Natural killer (NK) cells play a crucial role in responding to virus-infected or transformed cells. Their ability to kill target cells hinges on a process known as NK cell education, where they calibrate against self-MHC. Intriguingly, the strength of inhibitory signals during this education correlates with the NK cell's functional potential. Yet, how these inhibitory signals during education store functional potential remains unclear. Understanding this process is vital for developing NK-cell based therapies for infections, autoimmunity, and cancer. Our research has shown that inhibitory interactions in educated NK cells lead to an accumulation of dense-core secretory granules. This indicates a new concept in the functional regulation of NK cells. We aim to test the hypothesis that intracellular organelle communication is key to NK cell education. We've developed an imaging platform to study the biochemical pathways regulating the formation and fate of these granules in NK cells, and to explore their role as programmable signalling hubs in lymphocytes. Additionally, we've established a comprehensive single-cell RNA sequencing resource, identifying the regulatory gene network underpinning NK cell differentiation, especially in metabolism and cytotoxic functions. Using machine learning algorithms, particularly transfer learning, we've begun to unravel the dysregulation of NK cells in the tumor microenvironment. This research is poised to offer new insights into the biochemical and genetic pathways that adjust NK cells' intrinsic functional potential, paving the way for innovative cancer treatments based on modulating lymphocyte function.

Natural killer (NK) cells are key cellular components of the innate immune system and achieve specificity through unique combinations of germ-line encoded receptors. These receptors are critical for the calibration of functional potential in NK cells through a process termed education. NK cell education is conserved across different species and is essential for the maintenance of self-tolerance and the ability to recognise tumour and virally infected cells. However, the molecular mechanisms connecting homeostatic surface receptor signalling to an NK cell?s intrinsic functional potential have remained a key knowledge gap. We have recently shown that inhibitory interactions lead to an accumulation of dense-core secretory granules in educated NK cells. Our findings allow us to explore a fundamentally new concept concerning the functional regulation of NK cells through dynamic changes to the morphology of the acidic compartment. We propose an essential role for secretory granules acting as a signalling organelle in NK cells.

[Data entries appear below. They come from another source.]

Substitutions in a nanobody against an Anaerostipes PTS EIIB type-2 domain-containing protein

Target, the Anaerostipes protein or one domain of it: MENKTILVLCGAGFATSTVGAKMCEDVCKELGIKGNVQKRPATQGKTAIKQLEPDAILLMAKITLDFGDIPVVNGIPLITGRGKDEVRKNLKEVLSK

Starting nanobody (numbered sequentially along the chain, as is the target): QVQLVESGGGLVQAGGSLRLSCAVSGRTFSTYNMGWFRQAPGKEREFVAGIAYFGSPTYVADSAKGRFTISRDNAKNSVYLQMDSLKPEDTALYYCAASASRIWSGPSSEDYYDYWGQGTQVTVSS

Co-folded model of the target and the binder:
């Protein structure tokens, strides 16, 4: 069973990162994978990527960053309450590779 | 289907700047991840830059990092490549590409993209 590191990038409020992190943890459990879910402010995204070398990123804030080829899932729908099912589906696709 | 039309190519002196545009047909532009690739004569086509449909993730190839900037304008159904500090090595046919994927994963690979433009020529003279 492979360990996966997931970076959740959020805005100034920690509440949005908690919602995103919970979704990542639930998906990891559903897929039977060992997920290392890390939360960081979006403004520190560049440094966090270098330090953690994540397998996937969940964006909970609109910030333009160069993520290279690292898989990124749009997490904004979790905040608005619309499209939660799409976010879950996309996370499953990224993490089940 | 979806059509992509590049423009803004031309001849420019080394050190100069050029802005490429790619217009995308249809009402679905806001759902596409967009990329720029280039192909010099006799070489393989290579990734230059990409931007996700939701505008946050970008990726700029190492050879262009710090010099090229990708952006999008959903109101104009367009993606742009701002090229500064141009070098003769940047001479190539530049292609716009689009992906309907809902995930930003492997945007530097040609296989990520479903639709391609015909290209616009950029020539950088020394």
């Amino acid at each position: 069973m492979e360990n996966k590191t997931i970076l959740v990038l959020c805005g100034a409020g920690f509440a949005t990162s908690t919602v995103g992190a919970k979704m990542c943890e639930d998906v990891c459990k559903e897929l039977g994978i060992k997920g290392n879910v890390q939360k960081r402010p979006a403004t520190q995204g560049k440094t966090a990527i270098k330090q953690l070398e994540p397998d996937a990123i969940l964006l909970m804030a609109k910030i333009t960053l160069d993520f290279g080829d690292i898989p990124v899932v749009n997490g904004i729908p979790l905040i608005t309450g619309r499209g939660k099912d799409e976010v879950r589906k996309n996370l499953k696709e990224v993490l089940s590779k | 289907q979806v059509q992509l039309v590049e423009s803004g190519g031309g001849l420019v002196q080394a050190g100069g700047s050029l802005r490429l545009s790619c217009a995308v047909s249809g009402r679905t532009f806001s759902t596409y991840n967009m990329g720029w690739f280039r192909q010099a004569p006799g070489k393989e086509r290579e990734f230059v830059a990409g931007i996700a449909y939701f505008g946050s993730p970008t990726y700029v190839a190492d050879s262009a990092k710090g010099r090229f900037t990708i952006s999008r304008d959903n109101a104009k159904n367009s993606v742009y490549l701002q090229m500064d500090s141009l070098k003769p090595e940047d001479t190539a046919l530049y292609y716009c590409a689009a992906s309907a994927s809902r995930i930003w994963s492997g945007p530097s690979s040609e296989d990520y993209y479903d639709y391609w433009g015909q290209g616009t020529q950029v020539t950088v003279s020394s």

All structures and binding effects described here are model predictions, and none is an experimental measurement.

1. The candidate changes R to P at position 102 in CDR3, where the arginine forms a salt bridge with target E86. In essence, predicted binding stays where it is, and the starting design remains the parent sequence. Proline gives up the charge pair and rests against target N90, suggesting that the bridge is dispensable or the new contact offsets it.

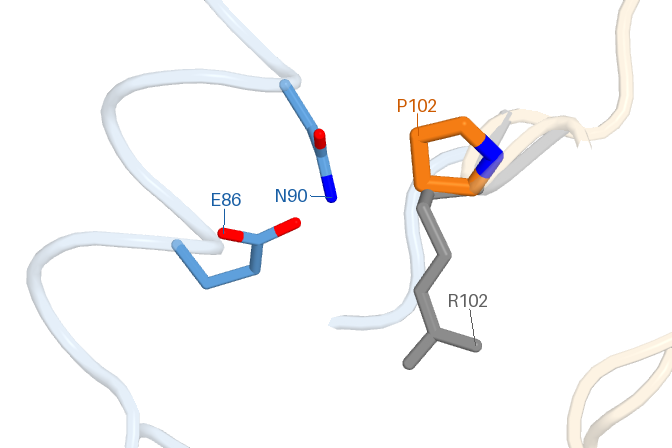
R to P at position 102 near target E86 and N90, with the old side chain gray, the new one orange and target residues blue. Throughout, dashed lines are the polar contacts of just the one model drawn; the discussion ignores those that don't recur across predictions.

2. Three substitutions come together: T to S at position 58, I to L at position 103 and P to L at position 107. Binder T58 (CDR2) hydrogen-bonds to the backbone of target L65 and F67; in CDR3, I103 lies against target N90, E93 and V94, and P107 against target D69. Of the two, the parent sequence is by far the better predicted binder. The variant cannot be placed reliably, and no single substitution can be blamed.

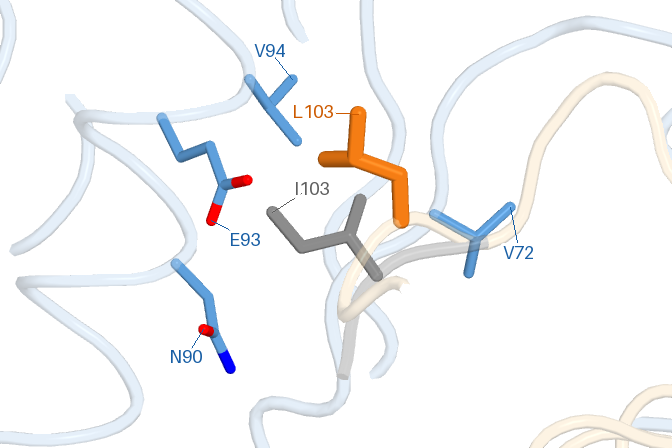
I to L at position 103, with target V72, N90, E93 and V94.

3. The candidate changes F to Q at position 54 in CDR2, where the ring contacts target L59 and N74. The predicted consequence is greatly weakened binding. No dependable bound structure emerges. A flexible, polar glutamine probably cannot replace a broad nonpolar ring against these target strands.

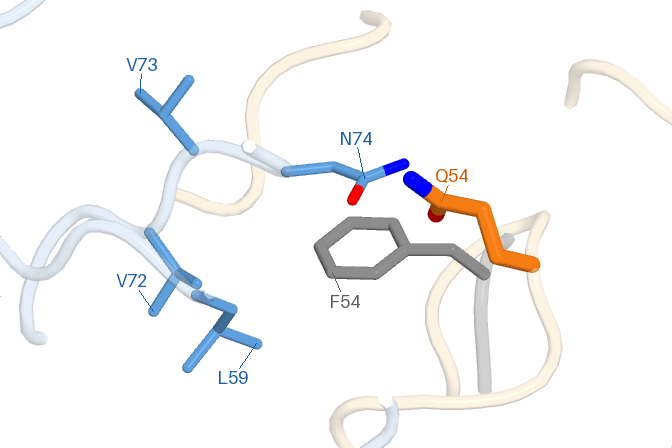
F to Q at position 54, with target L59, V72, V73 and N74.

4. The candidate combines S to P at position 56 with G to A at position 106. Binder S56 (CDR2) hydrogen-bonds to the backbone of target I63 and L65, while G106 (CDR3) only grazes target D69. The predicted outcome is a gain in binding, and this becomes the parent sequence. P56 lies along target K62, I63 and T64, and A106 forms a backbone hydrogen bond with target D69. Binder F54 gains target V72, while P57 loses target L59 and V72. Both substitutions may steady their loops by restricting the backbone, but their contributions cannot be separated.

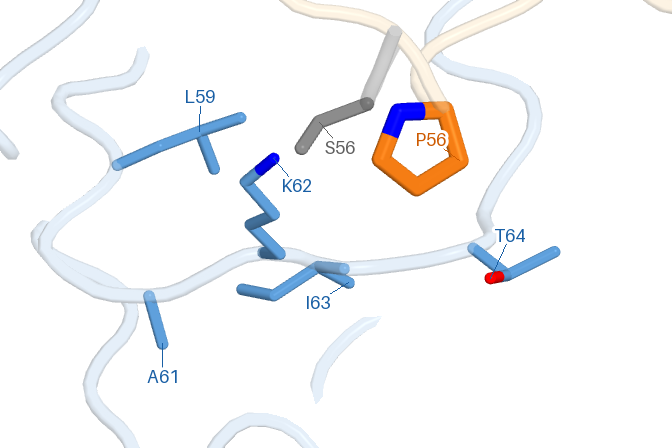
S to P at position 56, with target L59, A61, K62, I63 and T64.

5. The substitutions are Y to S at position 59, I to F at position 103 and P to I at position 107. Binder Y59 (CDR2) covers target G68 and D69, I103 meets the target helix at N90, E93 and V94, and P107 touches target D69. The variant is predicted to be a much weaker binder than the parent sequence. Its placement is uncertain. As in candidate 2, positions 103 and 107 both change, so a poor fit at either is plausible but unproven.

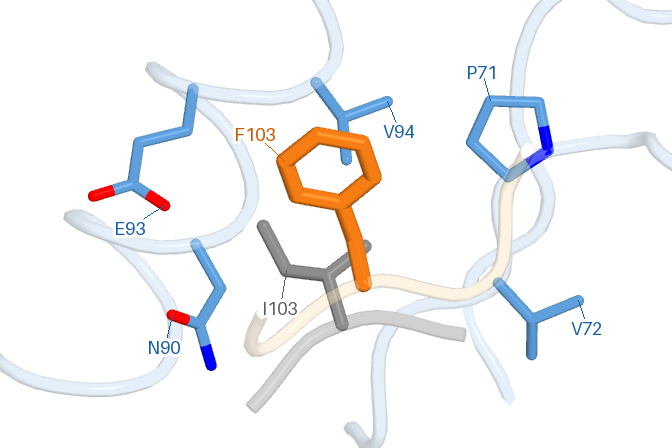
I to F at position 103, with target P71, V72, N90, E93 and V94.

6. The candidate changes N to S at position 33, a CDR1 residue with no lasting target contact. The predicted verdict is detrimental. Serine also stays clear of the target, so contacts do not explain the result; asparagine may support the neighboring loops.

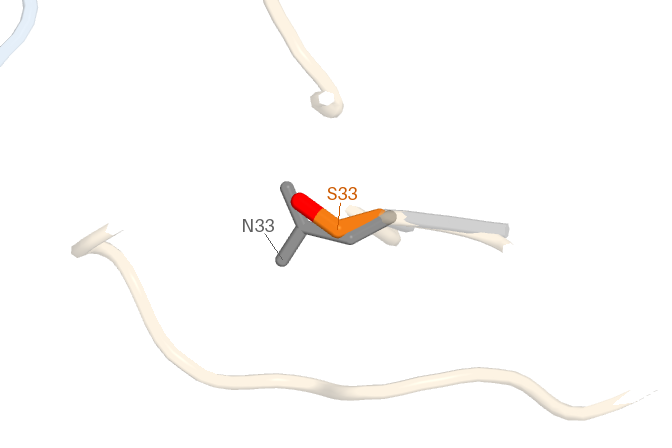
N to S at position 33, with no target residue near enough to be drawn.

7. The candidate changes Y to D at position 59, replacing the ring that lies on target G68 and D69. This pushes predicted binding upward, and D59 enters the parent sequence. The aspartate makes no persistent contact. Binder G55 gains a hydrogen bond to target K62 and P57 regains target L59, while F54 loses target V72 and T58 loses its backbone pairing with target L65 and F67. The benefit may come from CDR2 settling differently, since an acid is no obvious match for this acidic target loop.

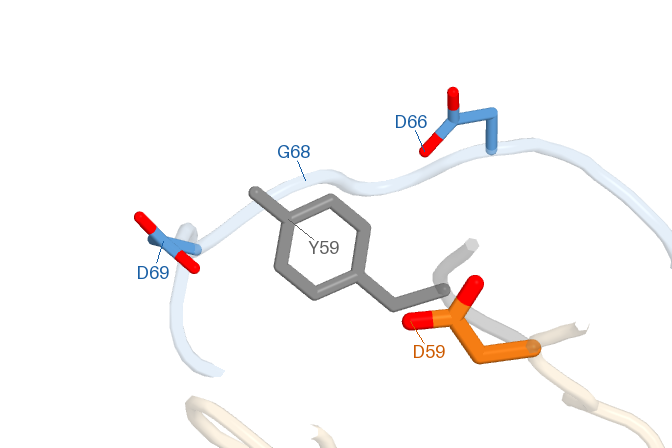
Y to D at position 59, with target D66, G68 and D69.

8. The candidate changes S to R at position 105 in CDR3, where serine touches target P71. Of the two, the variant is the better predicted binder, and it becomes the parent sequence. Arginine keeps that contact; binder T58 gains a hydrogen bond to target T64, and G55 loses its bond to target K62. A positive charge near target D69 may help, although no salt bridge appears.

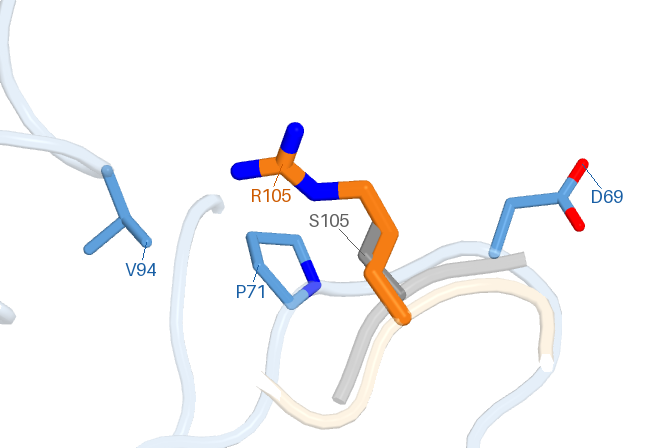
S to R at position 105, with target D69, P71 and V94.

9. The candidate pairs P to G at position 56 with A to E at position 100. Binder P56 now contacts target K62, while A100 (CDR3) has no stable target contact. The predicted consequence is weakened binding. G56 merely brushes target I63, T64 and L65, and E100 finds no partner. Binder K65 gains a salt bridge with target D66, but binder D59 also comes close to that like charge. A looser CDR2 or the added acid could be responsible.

We will use a combination of pioneering technologies, including single-cell transcriptional and functional analysis, imaging, subcellular proteomics, mass cytometry and small-molecule screening to: i) Delineate the genetic and biochemical pathways that regulate the formation and fate of dense-core secretory granules in NK cells. ii) Decipher the molecular basis for intracellular communication between organelles and its role in regulating functional potential in NK cells. iii) Explore the utility of the secretory granule as a programmable signalling hub in lymphocytes. Collectively, these complementary approaches will open a completely new research direction and shed light on the utility of the secretory granule as a programmable organelle. Our studies will provide critical information concerning the inner workings of NK cell education and pave the way for new treatments in cancer and autoimmunity based on modulation of lymphocyte function.